Benchmark copper on the London Metal Exchange was down 0.1 percent to $7,015 per tonne at 0940 GMT, amid thin trade due to a Chinese holiday. The industrial metal earlier touched a near two-week low of $6,978.
“Metals are still being pulled down by the looming trade war between China and the United States,” said Commerzbank senior commodity analyst Daniel Briesemann.
“If sentiment worsens further then this will weigh further on metals prices. Metals could be affected directly if it comes to tariffs on automobiles and automobile parts.”

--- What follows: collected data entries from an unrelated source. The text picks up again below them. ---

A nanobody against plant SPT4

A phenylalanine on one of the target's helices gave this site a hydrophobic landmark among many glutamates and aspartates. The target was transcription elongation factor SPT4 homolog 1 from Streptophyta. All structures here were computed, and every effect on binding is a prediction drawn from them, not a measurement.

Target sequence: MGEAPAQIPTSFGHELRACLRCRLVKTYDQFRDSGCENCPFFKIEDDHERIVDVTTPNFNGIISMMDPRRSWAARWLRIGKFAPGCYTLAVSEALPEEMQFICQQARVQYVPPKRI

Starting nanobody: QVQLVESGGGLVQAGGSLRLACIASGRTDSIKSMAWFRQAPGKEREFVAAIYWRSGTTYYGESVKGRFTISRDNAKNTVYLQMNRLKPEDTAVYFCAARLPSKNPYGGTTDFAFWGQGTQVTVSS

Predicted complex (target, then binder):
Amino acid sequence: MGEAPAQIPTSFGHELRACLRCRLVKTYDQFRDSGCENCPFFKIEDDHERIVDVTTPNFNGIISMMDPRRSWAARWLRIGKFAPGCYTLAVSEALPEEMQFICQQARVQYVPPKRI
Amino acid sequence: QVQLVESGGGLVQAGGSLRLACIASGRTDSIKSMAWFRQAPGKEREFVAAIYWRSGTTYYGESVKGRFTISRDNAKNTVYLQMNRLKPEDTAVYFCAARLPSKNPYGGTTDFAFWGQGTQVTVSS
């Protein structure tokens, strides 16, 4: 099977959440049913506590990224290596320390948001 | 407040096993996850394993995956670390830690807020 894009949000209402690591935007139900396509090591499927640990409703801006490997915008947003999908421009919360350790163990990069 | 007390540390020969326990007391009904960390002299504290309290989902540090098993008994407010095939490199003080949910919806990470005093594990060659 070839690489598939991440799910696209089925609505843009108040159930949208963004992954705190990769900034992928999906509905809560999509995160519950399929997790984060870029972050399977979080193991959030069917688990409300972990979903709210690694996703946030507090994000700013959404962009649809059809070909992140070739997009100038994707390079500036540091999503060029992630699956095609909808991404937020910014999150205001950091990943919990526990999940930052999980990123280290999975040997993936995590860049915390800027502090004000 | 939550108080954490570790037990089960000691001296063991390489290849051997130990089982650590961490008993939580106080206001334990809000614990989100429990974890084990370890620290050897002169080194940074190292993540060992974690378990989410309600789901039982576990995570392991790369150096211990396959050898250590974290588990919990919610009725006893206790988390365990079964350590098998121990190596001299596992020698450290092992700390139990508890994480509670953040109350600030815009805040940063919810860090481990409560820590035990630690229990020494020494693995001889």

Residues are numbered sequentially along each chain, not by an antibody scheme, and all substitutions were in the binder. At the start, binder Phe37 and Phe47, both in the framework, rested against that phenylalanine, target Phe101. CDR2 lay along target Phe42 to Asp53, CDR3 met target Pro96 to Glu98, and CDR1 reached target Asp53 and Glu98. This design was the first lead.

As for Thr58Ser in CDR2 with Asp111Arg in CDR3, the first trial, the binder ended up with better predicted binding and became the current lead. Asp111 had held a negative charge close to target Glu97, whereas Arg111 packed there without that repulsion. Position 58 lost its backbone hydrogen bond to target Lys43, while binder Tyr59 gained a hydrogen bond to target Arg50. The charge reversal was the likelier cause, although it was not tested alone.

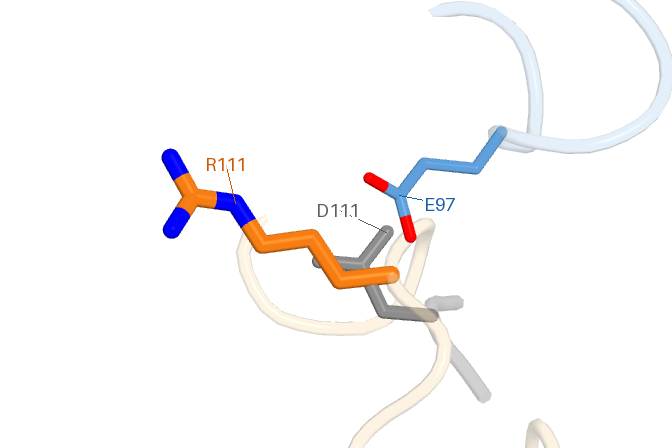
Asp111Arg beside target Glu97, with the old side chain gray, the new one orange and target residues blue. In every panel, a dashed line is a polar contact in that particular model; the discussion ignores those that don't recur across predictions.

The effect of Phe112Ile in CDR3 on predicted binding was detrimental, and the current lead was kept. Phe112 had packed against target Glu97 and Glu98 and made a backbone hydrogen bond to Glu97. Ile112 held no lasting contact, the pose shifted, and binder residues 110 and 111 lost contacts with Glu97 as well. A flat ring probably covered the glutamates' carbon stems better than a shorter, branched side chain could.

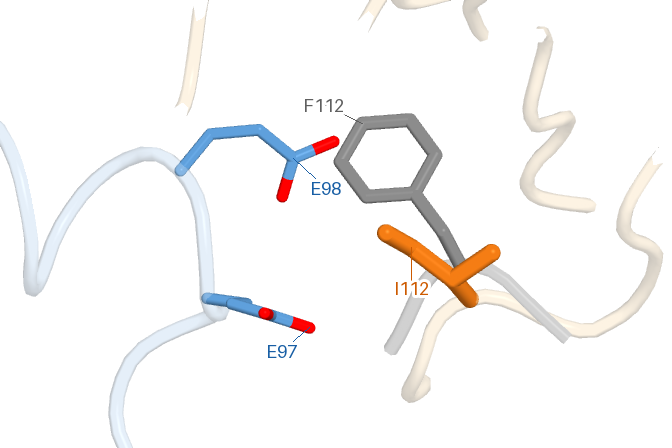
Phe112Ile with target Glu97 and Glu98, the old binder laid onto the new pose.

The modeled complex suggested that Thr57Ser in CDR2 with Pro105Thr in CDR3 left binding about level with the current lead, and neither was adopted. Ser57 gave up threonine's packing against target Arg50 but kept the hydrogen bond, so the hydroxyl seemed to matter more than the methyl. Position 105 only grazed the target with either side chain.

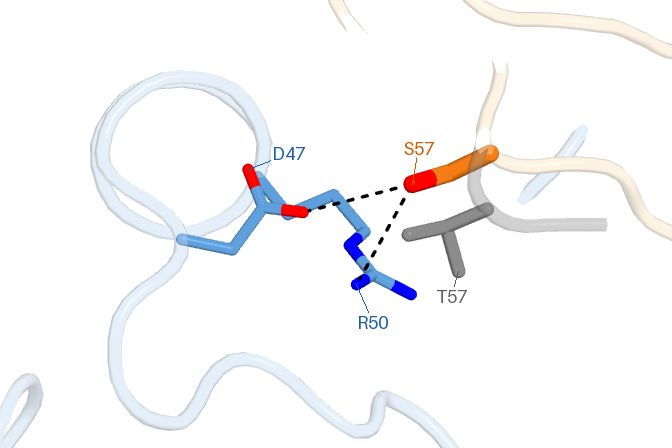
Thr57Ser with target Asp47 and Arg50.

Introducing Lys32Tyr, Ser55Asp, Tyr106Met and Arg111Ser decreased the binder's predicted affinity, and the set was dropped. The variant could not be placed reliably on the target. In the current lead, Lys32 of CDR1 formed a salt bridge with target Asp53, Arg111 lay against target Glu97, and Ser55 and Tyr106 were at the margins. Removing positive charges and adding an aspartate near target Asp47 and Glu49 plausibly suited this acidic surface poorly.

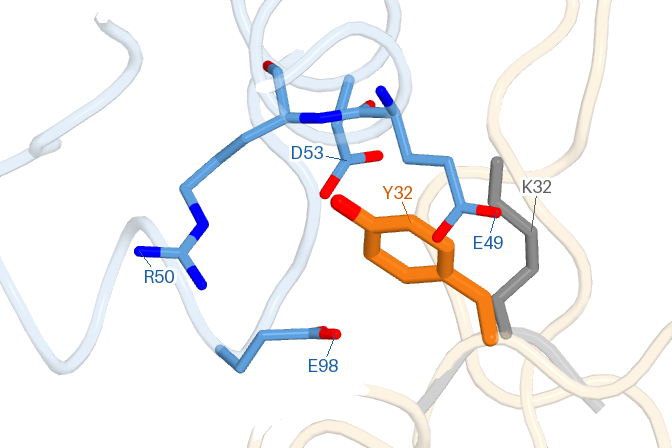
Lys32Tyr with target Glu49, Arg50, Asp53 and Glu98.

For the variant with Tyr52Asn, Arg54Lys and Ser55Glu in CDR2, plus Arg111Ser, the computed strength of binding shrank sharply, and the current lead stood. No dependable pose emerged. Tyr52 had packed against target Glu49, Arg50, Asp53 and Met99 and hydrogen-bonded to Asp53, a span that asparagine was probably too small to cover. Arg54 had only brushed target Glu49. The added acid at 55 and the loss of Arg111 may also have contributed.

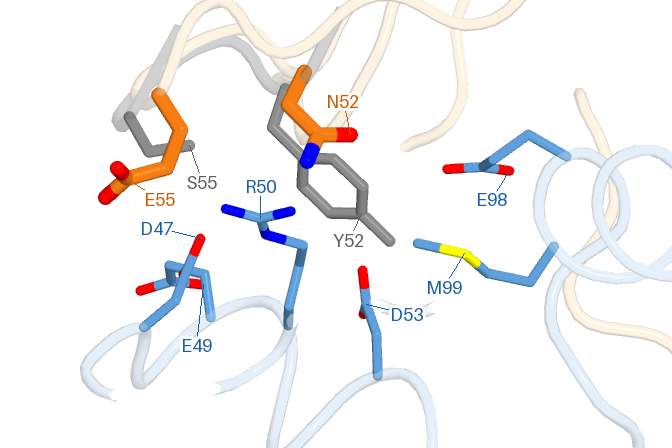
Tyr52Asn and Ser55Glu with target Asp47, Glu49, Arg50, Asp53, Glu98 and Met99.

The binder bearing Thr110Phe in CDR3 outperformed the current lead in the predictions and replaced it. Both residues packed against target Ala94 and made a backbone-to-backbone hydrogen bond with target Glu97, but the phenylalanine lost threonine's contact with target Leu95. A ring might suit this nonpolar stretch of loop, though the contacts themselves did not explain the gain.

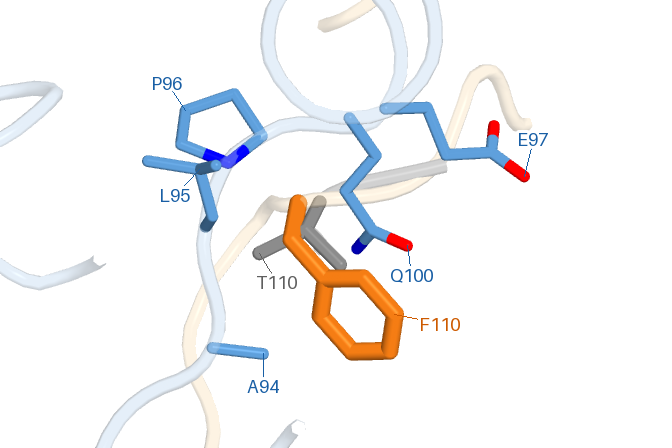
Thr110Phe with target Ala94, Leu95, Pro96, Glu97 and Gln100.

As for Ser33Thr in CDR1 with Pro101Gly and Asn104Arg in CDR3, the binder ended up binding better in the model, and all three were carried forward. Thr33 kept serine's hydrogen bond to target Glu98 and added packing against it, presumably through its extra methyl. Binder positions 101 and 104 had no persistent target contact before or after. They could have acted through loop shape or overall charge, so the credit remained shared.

U.S. President Donald Trump said he was pushing ahead with hefty tariffs on $50 billion of Chinese imports on Friday as Beijing immediately vowed to respond in kind.
China posted weaker-than-expected industrial output, investment and retail sales for May on Thursday, signalling further weakness ahead if Beijing sustains its crackdown on factory pollution and local government spending.
China is the world’s top consumer of metals such as copper and any sign of weakness in its economy saps demand for the industrial metals.
Japan’s exports rose in May at the fastest pace in four months thanks to increased shipments of cars, car parts, and semiconductor equipment in a sign that global demand is gaining strength.
Hedge funds and money managers raised their net long positions in COMEX copper in the week to June 12 by 28,941 contracts to 77,740 contracts, U.S. Commodity Futures Trading Commission (CFTC) data showed on Friday. This was the strongest net long position since January.
Aluminium hit its weakest in nearly eight weeks at $2,193.50. Support is seen at $2,175 a tonne, the 200-day moving average, Reuters reports.
Lead rose 1 percent to $2,428 per tonne, tin was little changed at $20,790, zinc was steady at $3,082 and nickel added 0.4 percent to $15,245.